マイルスの"So What?"を聴きながら、読んで、書く、また楽しからずや、ズルズル

 再度読み始めた 『知覚の扉』は薬の説明が長く、ようやく十分の一グラムを水に溶かしてのんだところで、また寝てしまいました。ハクスリーの英語とはあまり相性が良くないかな。



 夜中(ラウンドミッドナイト(^_-) )に起き出して、夕方掘り出した『マイルス・デイビス自叙伝1』(2000年 宝島社文庫)を読みはじめる。随分前にブックオフで105円(!)で買ったのですが、『同 2』も105円で見つけてからまとめて読もうと思い本棚にしまいこんでました。数年たっても『2』はみつからず、読むのを忘れていました。

 今回、クスリの件を勉強しようとして、思い出したので探し出して読み始めました。すると、おっ…面白い。夜中なのに本から目が離せません。自叙伝としてありますが、腕利きのジャーナリストのインタビュー兼聞き書きです。本人のモノローグ形式にしたててあります。Youtubeでよくあるインタビュービデオより、わかりやすい。
 マイルスは金には困らない家庭に育ったようです。順調にスターへの道を辿り始めました。それがいつ・なぜ麻薬に捉えられたのか。そして彼の芸術とインスピレーションにどう影響したのか。興味津々なところは、これから読みます。

 今朝起きて、あわてて『自叙伝2』をAmazonさんで注文しました。文庫本より前に出た単行本にしました。送料とあわせて800円くらいですが、背に腹は変えられません。

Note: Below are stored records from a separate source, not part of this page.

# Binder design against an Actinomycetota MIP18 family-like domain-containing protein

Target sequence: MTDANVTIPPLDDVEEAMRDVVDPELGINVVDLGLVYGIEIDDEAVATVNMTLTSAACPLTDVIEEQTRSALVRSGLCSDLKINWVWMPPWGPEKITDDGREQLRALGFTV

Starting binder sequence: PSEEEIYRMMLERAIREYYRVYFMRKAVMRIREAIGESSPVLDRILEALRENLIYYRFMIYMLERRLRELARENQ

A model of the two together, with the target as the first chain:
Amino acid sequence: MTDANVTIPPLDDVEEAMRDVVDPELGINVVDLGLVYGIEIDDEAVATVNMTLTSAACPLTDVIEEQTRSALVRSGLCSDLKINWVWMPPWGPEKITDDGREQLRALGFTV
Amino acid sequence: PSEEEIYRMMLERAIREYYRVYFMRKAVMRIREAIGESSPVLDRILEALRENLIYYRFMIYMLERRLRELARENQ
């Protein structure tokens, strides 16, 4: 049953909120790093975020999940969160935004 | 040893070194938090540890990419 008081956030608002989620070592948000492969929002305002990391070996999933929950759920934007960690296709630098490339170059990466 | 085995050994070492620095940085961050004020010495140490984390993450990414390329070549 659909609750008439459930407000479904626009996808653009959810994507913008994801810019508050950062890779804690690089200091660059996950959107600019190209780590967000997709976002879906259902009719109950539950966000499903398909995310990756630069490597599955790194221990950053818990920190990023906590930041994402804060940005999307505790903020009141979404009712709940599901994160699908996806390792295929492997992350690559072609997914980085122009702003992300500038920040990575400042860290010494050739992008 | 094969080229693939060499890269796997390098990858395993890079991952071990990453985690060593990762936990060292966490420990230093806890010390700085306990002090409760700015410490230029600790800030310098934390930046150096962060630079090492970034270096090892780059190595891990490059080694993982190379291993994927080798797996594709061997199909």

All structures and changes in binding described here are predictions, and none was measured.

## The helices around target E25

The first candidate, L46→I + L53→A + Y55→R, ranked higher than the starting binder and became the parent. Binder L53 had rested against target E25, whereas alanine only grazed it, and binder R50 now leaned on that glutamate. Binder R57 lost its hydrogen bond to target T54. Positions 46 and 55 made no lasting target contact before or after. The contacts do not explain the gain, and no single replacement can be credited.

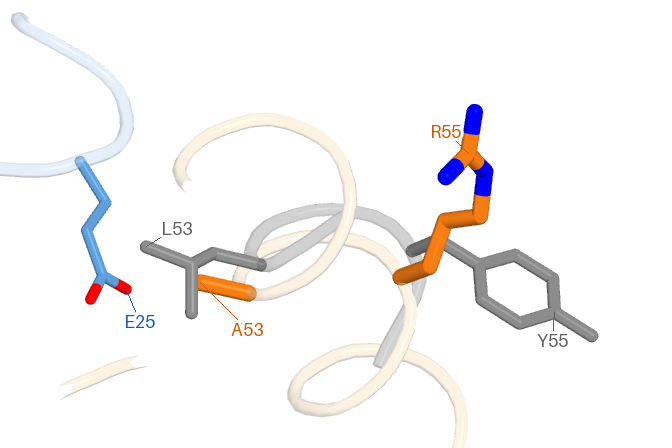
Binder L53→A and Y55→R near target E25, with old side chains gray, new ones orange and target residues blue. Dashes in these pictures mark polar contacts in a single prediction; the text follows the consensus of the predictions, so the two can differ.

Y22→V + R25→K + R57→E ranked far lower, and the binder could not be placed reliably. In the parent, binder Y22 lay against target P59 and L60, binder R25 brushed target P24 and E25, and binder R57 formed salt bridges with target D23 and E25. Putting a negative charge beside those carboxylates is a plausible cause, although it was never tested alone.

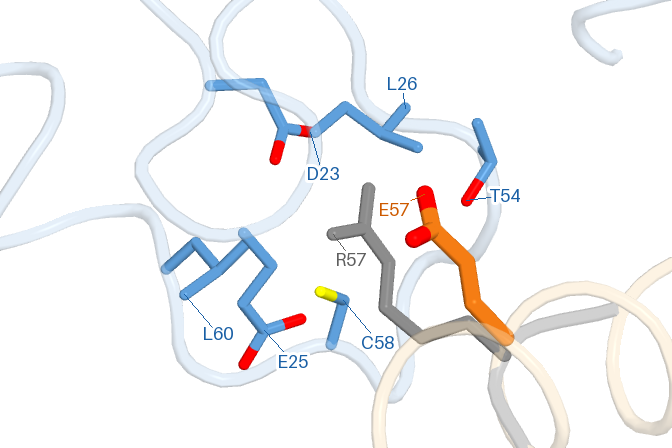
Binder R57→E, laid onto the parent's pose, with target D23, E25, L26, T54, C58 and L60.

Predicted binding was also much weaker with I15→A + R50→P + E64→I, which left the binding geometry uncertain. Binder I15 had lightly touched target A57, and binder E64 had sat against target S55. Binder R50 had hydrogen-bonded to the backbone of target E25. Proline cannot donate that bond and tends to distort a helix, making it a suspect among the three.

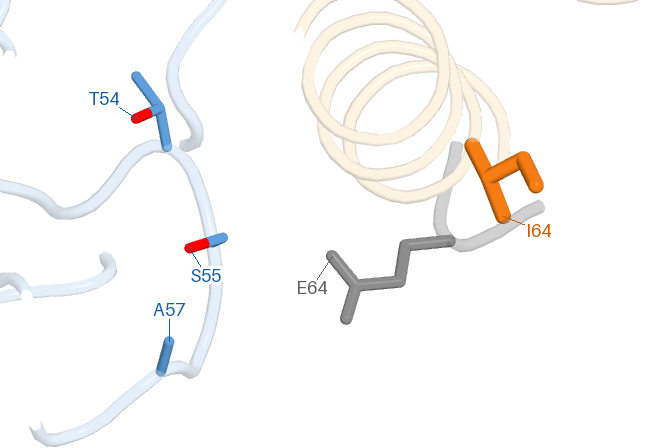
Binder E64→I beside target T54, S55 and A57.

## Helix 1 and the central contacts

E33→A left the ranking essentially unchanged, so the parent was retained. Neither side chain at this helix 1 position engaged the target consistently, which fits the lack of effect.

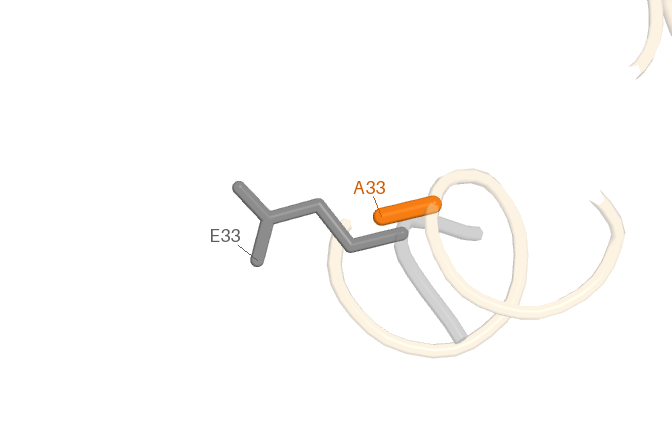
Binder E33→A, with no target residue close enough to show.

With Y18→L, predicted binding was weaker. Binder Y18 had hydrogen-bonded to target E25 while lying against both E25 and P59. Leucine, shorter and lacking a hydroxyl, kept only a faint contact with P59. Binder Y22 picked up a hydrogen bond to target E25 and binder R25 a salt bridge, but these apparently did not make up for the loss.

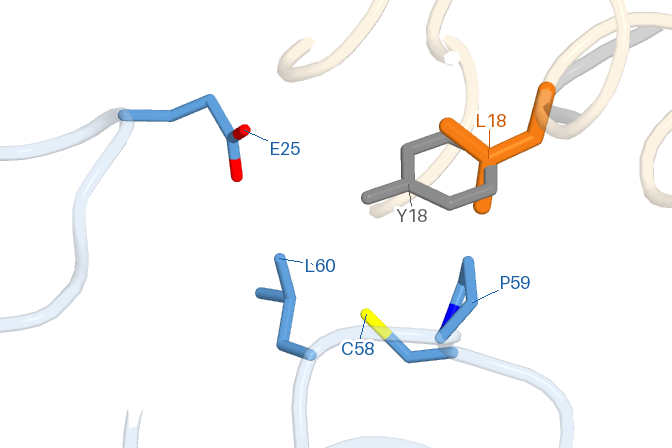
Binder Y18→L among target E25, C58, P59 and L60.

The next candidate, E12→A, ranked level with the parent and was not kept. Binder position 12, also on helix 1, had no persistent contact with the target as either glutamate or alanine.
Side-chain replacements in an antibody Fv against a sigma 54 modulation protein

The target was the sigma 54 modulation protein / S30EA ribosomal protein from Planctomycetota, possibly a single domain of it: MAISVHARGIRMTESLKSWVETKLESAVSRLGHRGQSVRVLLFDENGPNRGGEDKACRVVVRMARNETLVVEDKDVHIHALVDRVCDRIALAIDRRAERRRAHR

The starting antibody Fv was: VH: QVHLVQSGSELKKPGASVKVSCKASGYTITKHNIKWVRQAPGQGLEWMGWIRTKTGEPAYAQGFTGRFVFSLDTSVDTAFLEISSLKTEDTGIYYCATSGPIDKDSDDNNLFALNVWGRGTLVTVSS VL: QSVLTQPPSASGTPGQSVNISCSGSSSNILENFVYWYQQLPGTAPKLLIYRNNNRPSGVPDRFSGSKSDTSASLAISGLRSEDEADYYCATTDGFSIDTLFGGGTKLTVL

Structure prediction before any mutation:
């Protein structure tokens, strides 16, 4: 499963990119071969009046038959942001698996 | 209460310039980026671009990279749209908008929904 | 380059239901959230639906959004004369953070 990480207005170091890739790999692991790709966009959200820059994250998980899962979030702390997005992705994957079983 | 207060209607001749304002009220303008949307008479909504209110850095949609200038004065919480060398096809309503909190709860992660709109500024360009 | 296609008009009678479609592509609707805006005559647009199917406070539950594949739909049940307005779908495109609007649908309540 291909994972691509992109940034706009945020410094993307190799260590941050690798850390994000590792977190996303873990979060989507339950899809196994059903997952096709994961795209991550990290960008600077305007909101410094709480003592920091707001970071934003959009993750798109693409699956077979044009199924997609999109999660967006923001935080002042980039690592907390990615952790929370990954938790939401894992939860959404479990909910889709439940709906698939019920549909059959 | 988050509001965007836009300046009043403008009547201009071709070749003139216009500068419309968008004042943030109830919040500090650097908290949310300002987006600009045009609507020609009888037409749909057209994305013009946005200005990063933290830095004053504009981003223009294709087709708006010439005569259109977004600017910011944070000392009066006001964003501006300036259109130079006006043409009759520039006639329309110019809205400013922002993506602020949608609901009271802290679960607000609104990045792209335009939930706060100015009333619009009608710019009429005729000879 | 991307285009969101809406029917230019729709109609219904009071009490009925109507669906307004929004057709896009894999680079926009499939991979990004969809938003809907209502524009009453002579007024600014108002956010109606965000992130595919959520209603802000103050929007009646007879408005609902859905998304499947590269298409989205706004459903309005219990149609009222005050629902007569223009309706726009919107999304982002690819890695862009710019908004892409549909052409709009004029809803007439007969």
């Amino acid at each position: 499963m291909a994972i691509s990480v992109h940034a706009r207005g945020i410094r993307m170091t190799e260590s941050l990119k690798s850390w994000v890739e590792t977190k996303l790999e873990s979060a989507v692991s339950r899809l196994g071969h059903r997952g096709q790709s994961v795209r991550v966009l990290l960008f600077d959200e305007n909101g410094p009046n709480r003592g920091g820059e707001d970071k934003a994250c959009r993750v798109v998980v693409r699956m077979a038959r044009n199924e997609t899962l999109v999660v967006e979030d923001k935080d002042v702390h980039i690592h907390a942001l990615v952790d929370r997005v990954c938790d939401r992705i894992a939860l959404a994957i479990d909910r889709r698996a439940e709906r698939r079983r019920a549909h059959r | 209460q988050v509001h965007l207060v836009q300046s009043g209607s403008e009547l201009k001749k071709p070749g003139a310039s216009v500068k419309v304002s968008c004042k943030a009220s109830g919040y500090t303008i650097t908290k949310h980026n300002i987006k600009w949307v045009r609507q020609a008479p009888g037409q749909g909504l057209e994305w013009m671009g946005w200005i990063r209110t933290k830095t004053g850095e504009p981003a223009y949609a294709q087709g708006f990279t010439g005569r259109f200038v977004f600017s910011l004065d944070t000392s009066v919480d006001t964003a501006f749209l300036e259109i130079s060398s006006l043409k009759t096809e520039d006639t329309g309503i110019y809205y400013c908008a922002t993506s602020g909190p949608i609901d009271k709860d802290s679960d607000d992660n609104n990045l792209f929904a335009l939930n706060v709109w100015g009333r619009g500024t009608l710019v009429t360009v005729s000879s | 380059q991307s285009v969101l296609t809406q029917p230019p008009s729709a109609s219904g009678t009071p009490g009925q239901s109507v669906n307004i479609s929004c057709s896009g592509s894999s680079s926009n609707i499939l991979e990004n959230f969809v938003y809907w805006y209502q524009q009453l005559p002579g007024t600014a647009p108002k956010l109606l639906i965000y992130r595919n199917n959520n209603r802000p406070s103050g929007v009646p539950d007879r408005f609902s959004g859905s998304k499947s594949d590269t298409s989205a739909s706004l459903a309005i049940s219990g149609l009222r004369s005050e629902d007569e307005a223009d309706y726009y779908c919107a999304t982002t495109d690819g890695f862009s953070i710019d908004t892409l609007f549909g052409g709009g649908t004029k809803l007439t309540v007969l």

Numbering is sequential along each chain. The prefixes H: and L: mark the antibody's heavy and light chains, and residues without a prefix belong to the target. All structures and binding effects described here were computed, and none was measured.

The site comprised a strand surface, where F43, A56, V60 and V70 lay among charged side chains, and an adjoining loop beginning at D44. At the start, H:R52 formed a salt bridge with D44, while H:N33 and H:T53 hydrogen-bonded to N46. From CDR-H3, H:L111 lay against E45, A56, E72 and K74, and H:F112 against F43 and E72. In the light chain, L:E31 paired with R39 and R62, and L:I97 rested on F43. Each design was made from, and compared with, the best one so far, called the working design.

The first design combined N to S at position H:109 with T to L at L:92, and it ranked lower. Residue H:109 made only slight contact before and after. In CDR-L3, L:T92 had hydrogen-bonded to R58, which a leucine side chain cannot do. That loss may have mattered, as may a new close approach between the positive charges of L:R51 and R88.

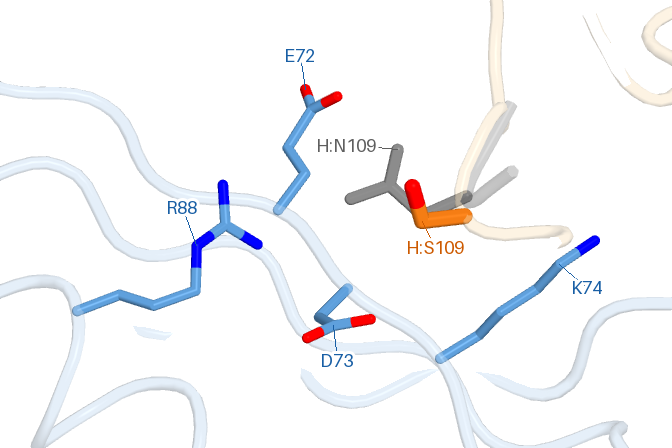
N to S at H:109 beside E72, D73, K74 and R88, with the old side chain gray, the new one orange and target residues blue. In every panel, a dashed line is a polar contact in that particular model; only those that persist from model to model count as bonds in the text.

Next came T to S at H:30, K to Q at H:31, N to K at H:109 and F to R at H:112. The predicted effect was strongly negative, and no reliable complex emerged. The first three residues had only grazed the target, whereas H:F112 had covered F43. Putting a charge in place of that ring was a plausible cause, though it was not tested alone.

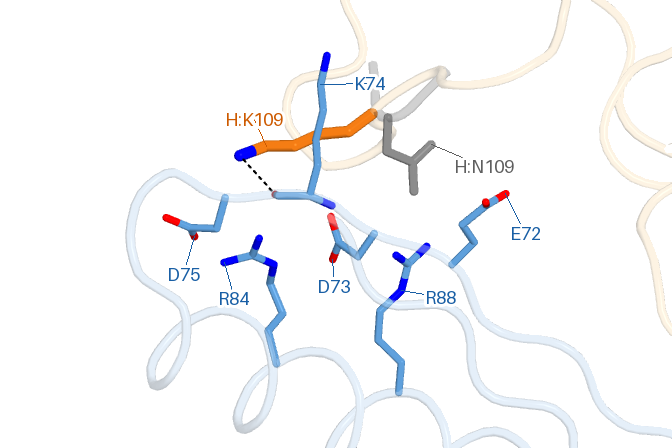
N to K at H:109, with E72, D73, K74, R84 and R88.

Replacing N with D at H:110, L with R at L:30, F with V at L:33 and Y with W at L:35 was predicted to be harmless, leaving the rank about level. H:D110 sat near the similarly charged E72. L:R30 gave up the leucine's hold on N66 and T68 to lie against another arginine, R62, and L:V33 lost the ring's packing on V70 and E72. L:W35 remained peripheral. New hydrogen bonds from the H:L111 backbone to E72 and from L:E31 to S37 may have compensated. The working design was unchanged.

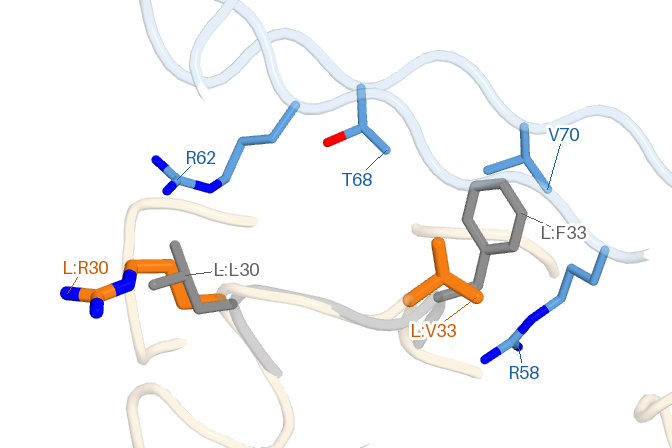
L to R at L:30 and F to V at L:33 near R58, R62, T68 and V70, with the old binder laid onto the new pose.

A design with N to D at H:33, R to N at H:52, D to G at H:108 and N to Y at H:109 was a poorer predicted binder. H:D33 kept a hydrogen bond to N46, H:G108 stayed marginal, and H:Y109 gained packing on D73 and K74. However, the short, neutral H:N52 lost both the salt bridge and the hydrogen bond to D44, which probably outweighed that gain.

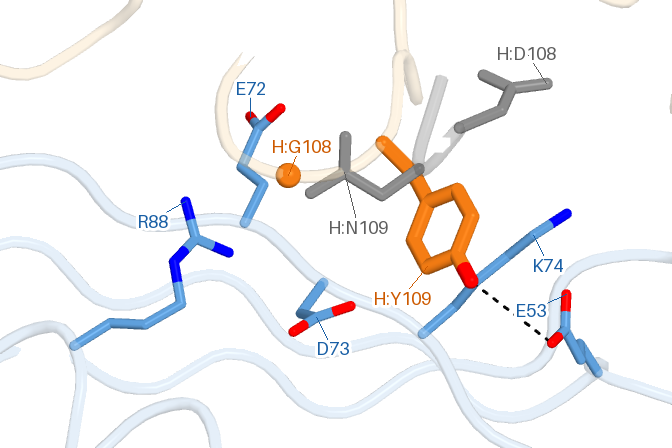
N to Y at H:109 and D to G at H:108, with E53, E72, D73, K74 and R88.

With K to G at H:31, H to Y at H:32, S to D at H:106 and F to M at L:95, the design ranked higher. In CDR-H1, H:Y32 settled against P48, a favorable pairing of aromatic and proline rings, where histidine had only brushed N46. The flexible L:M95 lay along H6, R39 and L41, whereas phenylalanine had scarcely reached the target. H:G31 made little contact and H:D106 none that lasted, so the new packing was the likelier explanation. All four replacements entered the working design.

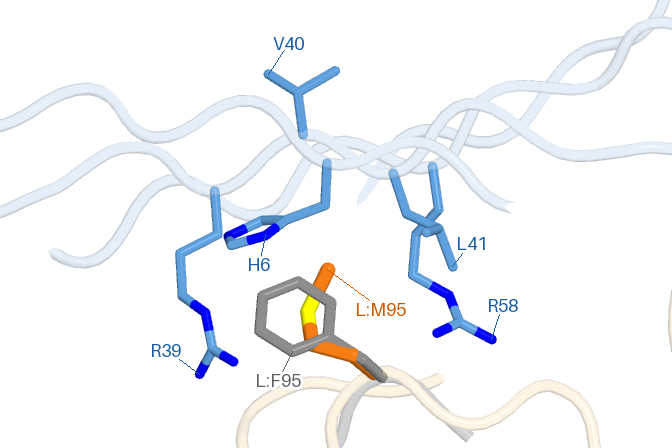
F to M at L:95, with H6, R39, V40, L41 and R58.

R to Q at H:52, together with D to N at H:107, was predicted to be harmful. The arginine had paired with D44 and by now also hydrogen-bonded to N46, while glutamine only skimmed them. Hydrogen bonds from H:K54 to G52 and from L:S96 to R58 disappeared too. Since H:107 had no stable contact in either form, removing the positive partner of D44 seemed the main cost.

 昨夜、本当に寝る前に、鎮静剤としてビル・エヴァンスを小音量で聴きました。で、よく考えてみたら、ビルもクスリはやっていたはず。ググってみると兵役についたとき(1951年ころ?)手を染めてしまったらしい。彼の写真はほとんど口を閉じた、ムッとした顔をして写ってますが、クスリの影響で歯がすごく悪かったせいだという噂が書いてあります。YouTubeでインタビュービデオをみると、たしかに、前歯が何本か欠けてます。お兄さんとの音楽談義なのですが、内容は深かった。技術的鍛錬と即興演奏の関連性について。
 ビル・エバンスも調査対象にします。あと、バードことチャーリー・パーカーも。なお、クスリからはクリーンにもかかわらずものすごい即興演奏を遺したクリフォード・ブラウンも。クリフォード・ブラウンの伝記はいつか買って読んだので、要発掘。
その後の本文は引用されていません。